拜礼结束,两亲家就到堂屋里团团围坐,享用干娘家精心准备的酒菜,有时还要请陪客以示郑重。吃完饭,孩子临走前,干娘要压钱给干儿女,以前大家都穷,一般给12.6元;现在条件好了,行情见涨,但也根据自家情况拿钱,多在66~126元之间,带个“6”为的是图吉利,六六大顺,数字谐音信仰在民间仍然较重。在惠民县,初认干亲时干娘只要给钱即可,不需要买衣服鞋袜给干儿女。干儿女将锁子带回家以后,要精心收藏,到将来结婚时再带来开锁。
认干亲也有不太注重仪式的,像那些已经走出乡村在城镇工作的,一般只要大人口头上约定并告知孩子,让孩子磕个头,有的甚至连头也不磕,由叔伯阿姨改口叫干爹干妈就行了。但身在农村的乡民们普遍看重仪礼,各个环节都要认真执行。仪式的隆重程度决定着“亲属关系”的内心认同程度,至少在老百姓眼里是这么看。
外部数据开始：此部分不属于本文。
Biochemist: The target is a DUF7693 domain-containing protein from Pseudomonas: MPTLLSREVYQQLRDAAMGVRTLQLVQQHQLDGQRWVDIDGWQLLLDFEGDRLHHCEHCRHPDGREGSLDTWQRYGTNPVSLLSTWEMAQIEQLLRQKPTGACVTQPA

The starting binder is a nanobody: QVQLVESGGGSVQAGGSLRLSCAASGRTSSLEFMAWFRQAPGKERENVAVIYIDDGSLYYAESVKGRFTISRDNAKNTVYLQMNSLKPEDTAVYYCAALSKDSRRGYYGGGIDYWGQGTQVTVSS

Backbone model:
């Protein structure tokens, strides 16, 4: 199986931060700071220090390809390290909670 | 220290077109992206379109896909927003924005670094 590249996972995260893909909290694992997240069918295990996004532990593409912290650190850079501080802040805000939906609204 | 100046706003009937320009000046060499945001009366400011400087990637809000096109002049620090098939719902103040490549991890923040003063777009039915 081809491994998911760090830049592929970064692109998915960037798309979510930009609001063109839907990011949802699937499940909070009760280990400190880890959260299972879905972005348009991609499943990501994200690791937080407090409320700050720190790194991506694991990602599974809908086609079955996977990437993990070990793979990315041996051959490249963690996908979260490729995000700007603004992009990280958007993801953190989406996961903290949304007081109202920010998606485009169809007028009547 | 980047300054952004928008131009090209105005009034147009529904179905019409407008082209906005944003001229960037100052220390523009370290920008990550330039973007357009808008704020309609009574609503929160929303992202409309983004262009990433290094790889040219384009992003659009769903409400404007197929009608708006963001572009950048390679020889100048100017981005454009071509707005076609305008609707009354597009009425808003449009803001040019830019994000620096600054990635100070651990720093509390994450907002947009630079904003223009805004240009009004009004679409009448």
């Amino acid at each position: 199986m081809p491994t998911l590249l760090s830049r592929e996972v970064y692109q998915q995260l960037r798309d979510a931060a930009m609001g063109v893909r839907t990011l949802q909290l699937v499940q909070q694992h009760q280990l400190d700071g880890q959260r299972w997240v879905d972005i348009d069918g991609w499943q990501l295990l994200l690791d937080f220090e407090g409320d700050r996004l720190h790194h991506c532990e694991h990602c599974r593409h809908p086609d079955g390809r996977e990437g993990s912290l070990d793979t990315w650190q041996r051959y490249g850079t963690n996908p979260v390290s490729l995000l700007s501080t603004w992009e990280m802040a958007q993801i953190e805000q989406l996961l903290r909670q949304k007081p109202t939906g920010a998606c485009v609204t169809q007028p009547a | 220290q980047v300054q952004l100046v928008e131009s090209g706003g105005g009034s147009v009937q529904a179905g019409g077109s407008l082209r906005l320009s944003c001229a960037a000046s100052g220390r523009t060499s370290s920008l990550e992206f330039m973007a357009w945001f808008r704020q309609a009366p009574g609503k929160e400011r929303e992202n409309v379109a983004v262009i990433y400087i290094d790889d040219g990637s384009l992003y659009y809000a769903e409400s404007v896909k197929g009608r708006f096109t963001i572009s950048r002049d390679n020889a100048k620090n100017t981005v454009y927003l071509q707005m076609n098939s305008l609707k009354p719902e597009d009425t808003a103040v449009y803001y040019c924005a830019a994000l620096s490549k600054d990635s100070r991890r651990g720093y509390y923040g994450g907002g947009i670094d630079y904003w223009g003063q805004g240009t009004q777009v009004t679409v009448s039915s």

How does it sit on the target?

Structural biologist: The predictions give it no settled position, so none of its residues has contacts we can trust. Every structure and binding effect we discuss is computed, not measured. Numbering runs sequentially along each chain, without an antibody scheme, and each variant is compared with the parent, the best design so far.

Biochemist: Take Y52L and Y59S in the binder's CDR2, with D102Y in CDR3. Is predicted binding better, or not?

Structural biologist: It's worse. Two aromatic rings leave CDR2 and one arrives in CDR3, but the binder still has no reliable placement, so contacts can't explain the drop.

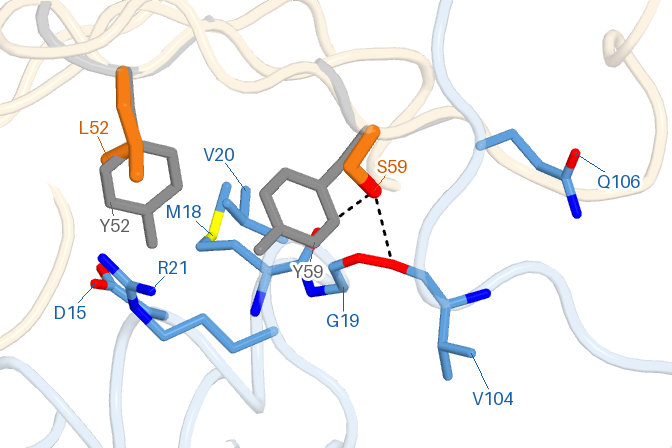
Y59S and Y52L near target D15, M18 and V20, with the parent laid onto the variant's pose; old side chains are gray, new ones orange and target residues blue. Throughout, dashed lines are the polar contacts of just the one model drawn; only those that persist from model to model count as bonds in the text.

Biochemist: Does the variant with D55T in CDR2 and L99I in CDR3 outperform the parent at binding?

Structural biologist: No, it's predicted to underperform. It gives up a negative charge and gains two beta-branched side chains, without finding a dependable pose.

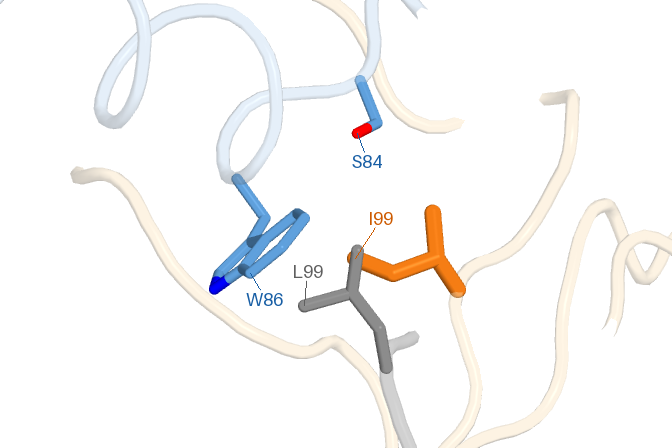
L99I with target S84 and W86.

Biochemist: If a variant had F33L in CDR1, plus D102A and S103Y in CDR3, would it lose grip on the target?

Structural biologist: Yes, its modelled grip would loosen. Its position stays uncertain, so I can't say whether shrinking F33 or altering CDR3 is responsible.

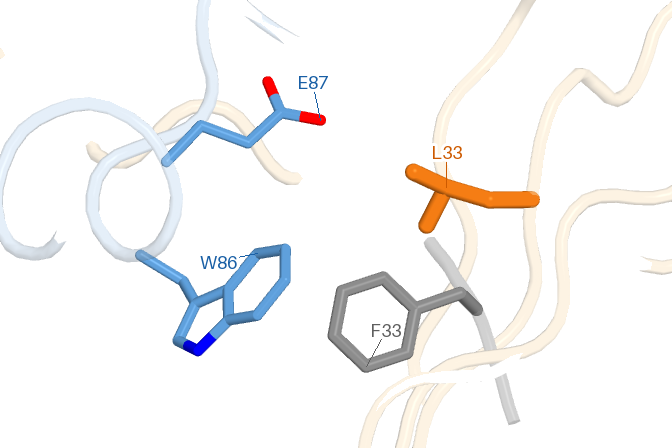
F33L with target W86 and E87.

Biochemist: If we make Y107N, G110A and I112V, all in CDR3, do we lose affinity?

认亲结束,两家从此成为干亲(音庆)家,见面时也称呼对方为亲家,跟结儿女亲的一样;逢年过节干儿女要给干父母磕头请安并送上礼物,干父母要给干儿女压岁钱;双方家庭有婚丧嫁娶等事时,彼此都要随礼帮忙,礼物比一般亲戚还要重一些;如果干爹娘去世,干儿女就要和亲儿女一样披麻戴孝,守灵哭丧,但是孝鞋的样式小有不同。
2.开锁(解锁)
既然认亲时行了挂锁仪式,相应地就还有个开锁仪式。据资料,河南商水杨湾村一带开锁仪式一般是在孩子l2岁时进行,12岁以后孩子算是长大成人。惠民县解锁仪式要等到干儿女结婚时方才进行,一般是在婚礼前夕,干儿子(或干女儿)带着礼物到干娘家,邀请他们前去观礼,这次来带的礼物依然和第一次挂锁时一样,一块裤子布料、两条毛巾、一副绑腿、两双袜子等,此时干娘就要着手进行解锁事宜。还是在“天地”那里设供桌,烧黄表纸,干娘与干儿女一起跪拜,祷告天地神知道孩子已经长大成人,自己已经完成夙愿,现在可以放手了。这时将一把家用锁挂在原先给的、现在戴在干儿女脖子上的长命锁上,做出已经锁上的样子,其实并不锁实,然后拿笤帚头敲三下将锁敲开,拿掉这把真锁,再把三挂编锁一并投到火里烧。待编钱的彩线烧没了,干儿(女)再从黄表纸的灰烬里扒出制锁用的钱币,拿回去买喜事上用的火柴蜡烛之类。解锁仪式就这样完成了。如果干娘去世,解锁仪式就由干爹或干奶奶来做;如果当初认的是神佛亲,那么解锁的事就要由新婚妻子或丈夫在婚礼上一并完成。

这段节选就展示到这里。